General purpose mathematics
- Sage, the python based open source computational algebra system, has been updated to version 4.8. View the changelog to see what’s new. 94 people contributed to this release according to the changelog which is very impressive! I wonder how that compares to the number of developers on commercial systems such as Maple, Mathematica and MATLAB?
- After a long wait, we get not one but two new versions of the free Mathcad clone, Smath Studio in one month. Lots of great new features in versions 0.90 and 0.91 of this very nice multiplatform application.
- Verision 2.18-3 of Magma, the commercial computational algebra system, has been released.
- The new Mathematica StackExchange site has been launched so head over there for all of your Mathematica question and answer needs.
- The Mathworks have released an online community programing game for MATLABers called Cody. Problems start off incredibily easy and as you solve them, more difficult ones get unlocked. Your attempts are automatically scored by The Mathwork’s servers so feeback is instant and you can view other people’s solutions once you’ve solved a problem yourself.

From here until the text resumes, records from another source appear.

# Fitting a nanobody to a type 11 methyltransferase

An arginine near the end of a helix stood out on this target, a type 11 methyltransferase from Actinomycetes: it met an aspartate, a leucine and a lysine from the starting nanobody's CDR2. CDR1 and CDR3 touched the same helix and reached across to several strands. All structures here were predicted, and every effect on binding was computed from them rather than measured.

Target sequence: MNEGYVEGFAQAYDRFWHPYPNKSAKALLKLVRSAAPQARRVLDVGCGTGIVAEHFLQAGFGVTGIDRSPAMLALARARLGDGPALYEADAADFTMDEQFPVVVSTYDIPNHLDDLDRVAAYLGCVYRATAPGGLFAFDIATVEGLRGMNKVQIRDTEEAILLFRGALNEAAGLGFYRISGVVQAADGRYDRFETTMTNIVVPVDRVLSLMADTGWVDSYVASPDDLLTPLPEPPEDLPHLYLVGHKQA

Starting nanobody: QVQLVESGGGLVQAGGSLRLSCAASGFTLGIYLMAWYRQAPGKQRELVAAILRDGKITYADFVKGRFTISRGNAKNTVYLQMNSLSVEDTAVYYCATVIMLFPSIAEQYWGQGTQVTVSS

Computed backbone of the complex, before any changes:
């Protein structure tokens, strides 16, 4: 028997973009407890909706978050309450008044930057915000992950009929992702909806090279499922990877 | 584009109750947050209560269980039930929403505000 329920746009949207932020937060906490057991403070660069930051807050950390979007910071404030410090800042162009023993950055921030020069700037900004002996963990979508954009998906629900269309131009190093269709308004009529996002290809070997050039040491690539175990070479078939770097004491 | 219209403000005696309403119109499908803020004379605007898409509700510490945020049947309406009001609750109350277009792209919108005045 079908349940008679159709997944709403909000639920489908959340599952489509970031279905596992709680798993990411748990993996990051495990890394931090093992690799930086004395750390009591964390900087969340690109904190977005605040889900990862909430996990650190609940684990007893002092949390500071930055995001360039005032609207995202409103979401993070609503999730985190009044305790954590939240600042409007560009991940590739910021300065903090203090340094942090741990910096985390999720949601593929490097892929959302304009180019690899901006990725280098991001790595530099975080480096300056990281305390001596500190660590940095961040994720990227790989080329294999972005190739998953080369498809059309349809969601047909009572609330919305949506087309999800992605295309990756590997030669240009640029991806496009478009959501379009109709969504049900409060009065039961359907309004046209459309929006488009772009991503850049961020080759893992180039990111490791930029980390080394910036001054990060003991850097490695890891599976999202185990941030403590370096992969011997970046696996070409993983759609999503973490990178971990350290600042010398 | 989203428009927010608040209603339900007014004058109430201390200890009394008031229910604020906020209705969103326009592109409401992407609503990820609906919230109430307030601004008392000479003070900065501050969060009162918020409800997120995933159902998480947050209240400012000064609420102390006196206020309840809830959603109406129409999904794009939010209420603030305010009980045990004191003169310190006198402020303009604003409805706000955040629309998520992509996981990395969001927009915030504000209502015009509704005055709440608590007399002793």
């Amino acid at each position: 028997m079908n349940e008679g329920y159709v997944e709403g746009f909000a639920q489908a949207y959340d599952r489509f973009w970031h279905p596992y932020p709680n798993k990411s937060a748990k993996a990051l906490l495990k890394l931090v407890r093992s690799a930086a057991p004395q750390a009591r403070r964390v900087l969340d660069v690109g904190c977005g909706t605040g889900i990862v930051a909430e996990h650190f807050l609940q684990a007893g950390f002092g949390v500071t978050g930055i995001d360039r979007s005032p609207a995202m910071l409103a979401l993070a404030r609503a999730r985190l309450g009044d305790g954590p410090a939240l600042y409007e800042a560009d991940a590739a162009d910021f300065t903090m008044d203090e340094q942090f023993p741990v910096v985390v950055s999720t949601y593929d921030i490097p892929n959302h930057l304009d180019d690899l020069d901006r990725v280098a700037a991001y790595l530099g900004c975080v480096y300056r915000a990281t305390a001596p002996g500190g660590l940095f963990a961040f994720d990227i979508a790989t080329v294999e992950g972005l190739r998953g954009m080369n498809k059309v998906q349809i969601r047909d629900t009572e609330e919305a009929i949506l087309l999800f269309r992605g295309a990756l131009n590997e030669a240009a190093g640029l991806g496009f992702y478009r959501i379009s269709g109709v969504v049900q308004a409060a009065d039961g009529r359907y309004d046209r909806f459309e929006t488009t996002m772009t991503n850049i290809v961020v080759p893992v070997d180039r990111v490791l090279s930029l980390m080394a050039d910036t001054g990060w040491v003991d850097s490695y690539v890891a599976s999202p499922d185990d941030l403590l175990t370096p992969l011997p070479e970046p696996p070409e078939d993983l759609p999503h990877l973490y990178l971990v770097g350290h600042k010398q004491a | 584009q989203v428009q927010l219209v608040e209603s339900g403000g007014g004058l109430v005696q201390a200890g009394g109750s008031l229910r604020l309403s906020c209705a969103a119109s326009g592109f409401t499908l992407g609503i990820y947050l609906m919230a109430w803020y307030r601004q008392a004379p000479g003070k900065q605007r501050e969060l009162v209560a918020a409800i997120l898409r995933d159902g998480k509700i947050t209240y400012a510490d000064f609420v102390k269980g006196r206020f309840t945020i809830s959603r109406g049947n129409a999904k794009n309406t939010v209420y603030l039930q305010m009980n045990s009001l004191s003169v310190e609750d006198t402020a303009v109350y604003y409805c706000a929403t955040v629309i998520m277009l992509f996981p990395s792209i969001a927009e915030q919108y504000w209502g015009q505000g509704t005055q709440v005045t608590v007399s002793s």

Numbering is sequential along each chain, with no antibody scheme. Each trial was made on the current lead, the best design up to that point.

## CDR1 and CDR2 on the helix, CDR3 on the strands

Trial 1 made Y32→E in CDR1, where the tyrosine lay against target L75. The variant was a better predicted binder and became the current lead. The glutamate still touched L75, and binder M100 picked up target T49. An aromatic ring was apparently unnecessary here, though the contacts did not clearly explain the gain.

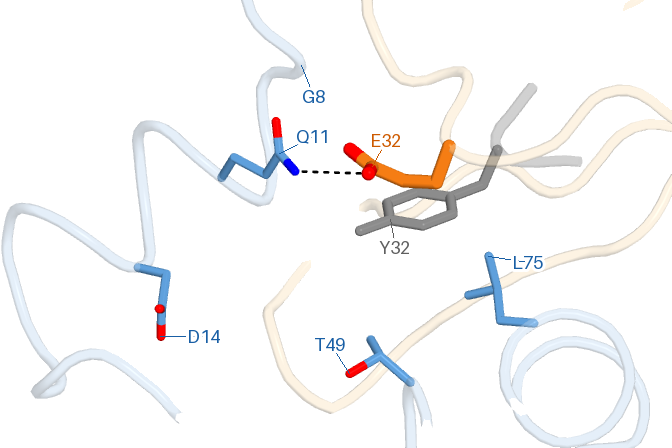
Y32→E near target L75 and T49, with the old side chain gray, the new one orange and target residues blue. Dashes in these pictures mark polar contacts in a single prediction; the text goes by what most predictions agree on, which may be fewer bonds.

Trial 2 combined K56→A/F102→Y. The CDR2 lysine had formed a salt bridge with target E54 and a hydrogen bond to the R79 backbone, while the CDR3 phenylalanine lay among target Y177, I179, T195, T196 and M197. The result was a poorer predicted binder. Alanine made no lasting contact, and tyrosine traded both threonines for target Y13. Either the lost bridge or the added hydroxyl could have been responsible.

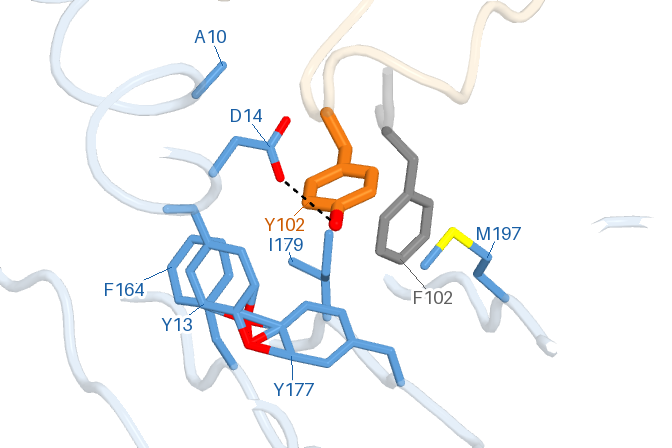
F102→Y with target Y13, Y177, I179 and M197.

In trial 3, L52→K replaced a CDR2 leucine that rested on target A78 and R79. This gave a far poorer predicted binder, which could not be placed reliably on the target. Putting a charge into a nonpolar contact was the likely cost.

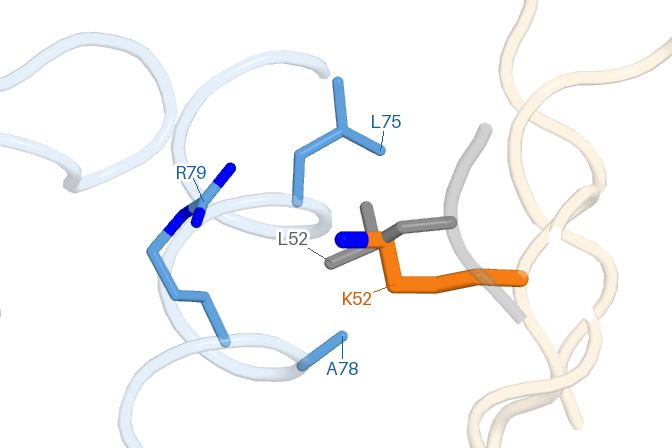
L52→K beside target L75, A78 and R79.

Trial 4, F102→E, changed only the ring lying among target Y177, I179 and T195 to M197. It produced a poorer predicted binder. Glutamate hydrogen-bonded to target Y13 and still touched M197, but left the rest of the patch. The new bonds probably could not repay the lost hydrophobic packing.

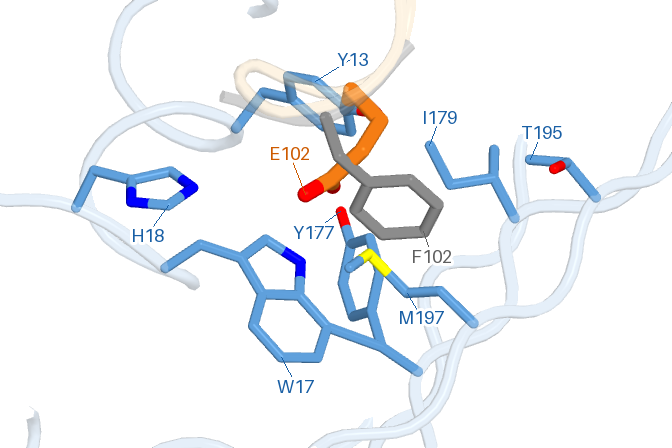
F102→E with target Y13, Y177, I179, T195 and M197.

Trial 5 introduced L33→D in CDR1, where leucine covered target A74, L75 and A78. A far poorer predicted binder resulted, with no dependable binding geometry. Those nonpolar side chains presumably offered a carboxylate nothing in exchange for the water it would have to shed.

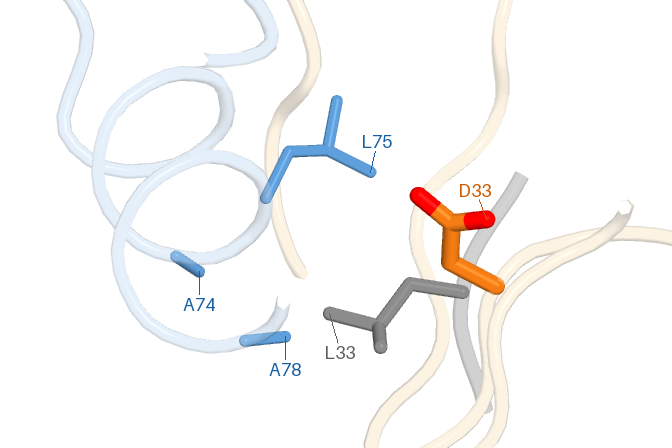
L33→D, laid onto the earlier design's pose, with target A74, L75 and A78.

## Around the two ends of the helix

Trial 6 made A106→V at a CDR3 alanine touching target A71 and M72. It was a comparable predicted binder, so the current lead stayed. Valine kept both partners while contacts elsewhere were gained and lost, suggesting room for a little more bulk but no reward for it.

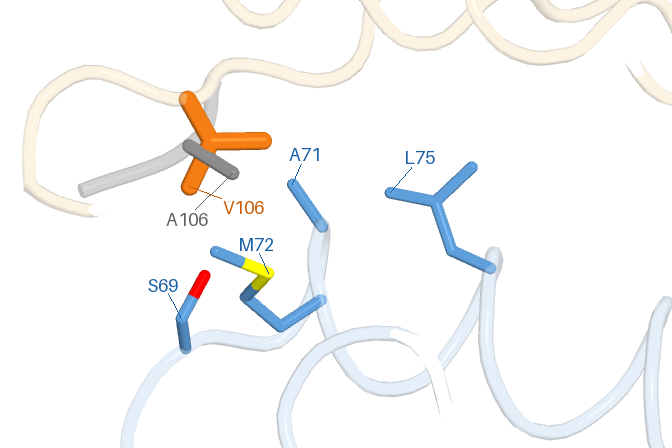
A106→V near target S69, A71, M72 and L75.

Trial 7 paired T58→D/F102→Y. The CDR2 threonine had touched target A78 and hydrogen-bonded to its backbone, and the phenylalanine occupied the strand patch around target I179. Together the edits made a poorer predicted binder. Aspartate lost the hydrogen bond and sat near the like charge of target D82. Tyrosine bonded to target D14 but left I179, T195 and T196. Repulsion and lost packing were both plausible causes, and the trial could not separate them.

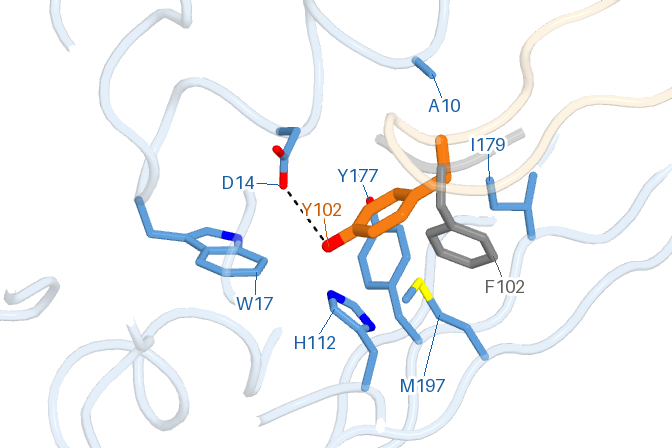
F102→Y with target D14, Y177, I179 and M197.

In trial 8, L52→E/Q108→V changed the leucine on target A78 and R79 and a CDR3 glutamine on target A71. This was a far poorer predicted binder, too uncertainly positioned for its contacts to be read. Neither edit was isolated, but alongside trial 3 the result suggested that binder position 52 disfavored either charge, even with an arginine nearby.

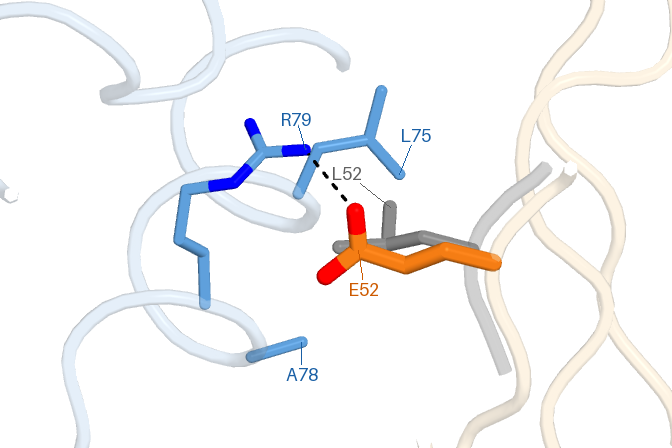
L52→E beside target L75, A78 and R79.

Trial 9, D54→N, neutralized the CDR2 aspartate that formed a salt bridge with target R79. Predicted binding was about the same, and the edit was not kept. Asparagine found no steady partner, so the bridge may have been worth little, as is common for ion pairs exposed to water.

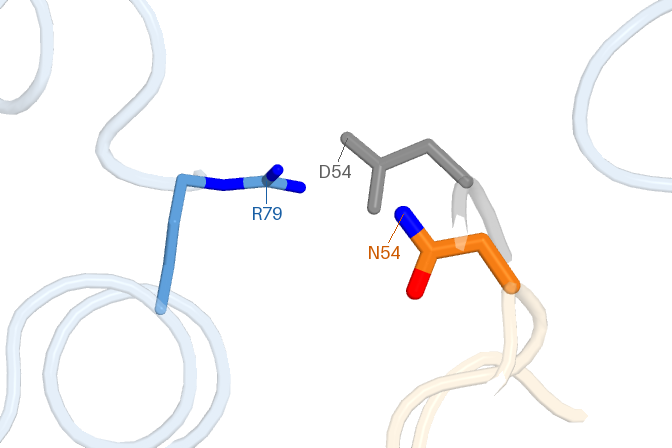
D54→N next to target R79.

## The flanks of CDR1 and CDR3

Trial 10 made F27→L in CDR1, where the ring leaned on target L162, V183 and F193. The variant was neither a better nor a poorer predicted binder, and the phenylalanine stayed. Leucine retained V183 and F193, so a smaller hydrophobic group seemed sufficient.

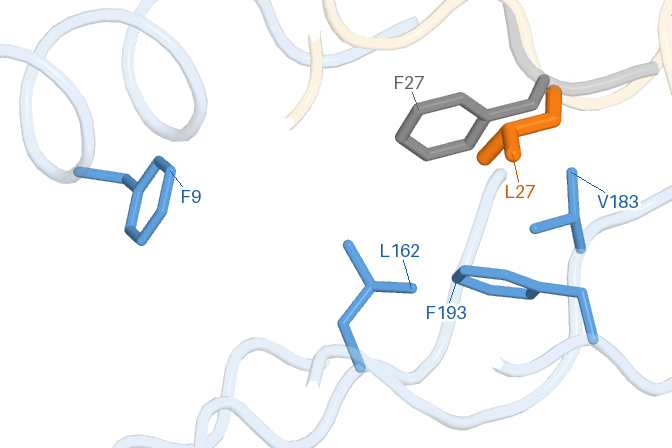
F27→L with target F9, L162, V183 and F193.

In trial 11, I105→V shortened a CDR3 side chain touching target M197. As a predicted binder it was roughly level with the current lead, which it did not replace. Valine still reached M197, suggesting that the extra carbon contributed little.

All in all, a great new way to sharpen your MATLAB programming skills.
Partial Differential Equations
- A new set of open-source software tools written in C++ for performing Partial Differential Equation (PDE) analysis and solving PDE constrained optimization problems has been released – Stanford University Unstructured (SU2)
- An article on smartphone apps for mathematics, written by Peter Rowlett, Hazel Lewis and I, has been published in the January 2012 edition of Mathematics Teaching. Ironically, none of the authors of the article have seen the finished product yet since we are not subscribers!
- Michael Carreno sent me news of the release of his graphical calculator app for iPhone, AbleMath. I haven’t had chance to try it yet since Mrs WalkingRandomly refuses anything mathematical on her iPhone and I am an Android man myself. However, the screenshots look very nice and, since it’s free, it’s a lot cheaper than those expensive, underpowered junkers that American schools seem to insist on teaching with.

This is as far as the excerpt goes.